ESG serves as a framework for “Ethical, Sustainable Investment” that guides many investment funds. Essentially, ESG itself does not provide any monetary value; rather, it informs investors about which companies are deemed worthy of investment based on their ESG score.
This score is determined by various factors related to ethics and sustainability. However, the “Ethics” component of ESG can be highly selective, influenced largely by the individuals who crafted the guidelines and their personal social, economic, and political interests.
This selective nature is evident in instances where practices like leveraging child slave labor in third-world countries may not lower a company’s ESG score, while seemingly less significant matters such as including certain “problematic” content in a video game might.
Put simply, the power and influence of ESG guidelines and funds rely entirely on investors’ confidence that adhering to their recommendations will result in profit. The recent withdrawal of Japanese investors signifies a substantial loss of trust among Japanese-based investment firms in ESG principles.

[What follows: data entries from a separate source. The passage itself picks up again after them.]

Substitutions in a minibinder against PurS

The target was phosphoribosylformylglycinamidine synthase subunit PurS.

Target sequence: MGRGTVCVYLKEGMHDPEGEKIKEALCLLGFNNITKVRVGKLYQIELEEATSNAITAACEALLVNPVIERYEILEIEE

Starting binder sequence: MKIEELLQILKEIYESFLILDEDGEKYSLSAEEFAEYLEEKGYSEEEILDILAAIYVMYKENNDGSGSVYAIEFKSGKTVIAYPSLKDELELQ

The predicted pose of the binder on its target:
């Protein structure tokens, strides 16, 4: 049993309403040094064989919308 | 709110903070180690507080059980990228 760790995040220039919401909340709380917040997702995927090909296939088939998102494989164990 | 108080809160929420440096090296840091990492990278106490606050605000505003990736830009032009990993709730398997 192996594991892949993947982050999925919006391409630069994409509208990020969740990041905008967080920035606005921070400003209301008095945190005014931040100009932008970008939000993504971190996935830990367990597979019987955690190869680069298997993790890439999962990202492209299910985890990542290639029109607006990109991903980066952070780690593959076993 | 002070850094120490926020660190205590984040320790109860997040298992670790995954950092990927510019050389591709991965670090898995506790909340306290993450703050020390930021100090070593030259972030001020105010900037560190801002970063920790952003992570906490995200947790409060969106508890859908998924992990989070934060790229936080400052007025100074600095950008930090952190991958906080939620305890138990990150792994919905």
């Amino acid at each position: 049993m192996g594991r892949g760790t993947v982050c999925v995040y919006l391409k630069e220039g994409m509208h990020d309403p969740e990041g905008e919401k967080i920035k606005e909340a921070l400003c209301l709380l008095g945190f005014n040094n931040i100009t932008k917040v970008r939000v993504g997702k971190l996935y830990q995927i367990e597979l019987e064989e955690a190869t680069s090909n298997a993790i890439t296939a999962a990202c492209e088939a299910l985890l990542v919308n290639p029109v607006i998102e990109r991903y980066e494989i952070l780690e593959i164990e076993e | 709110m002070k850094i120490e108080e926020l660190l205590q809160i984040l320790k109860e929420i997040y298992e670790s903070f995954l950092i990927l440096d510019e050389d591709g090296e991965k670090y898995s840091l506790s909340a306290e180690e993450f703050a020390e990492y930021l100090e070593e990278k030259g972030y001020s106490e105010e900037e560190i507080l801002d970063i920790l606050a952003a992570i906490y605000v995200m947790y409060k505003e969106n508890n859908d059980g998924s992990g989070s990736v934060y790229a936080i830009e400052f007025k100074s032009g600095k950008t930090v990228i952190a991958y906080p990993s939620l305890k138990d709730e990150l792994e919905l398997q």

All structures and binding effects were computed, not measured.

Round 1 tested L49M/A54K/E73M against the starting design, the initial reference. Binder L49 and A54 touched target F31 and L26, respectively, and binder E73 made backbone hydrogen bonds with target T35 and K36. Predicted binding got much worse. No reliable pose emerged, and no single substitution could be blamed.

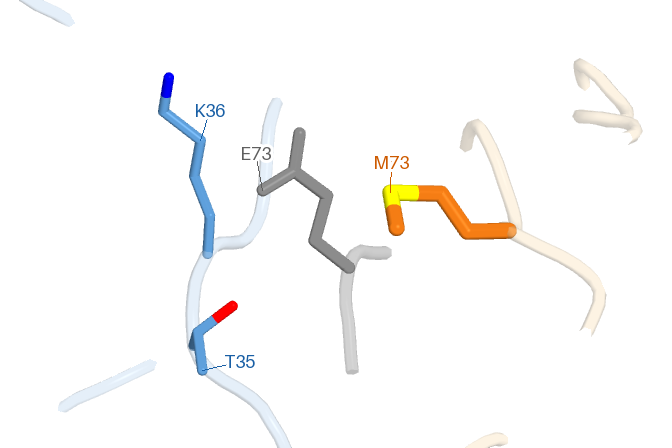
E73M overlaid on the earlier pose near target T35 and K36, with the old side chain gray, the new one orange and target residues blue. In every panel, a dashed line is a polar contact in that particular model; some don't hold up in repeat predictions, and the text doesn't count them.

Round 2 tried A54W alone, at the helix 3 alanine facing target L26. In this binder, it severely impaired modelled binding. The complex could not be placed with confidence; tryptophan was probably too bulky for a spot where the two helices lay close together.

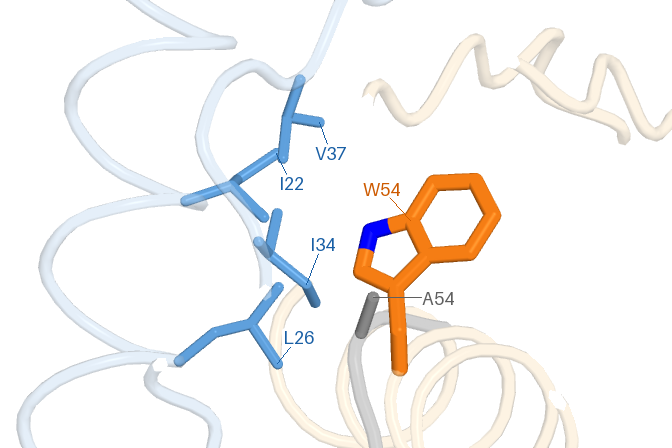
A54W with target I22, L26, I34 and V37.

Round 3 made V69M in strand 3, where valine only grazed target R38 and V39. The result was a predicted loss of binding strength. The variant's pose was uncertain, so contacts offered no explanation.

I for one refuse to financially fund game companies who arbitrarily favor woke indoctrination and Western ideologies over producing quality content for paying customers.
From self-censorship to de-feminizing female character designs, imposing DRM on old game releases, I will never contribute to the eventual demise of these corporations as they double down on ESG social funding instead of producing games that sell in large quantities for profit.
Any corporation that refuses to course correct is inevitably steering towards its own demise. As global economic woes increase, their purported “profits” will only plummet further, fueled by the demise of ESG funds that support them.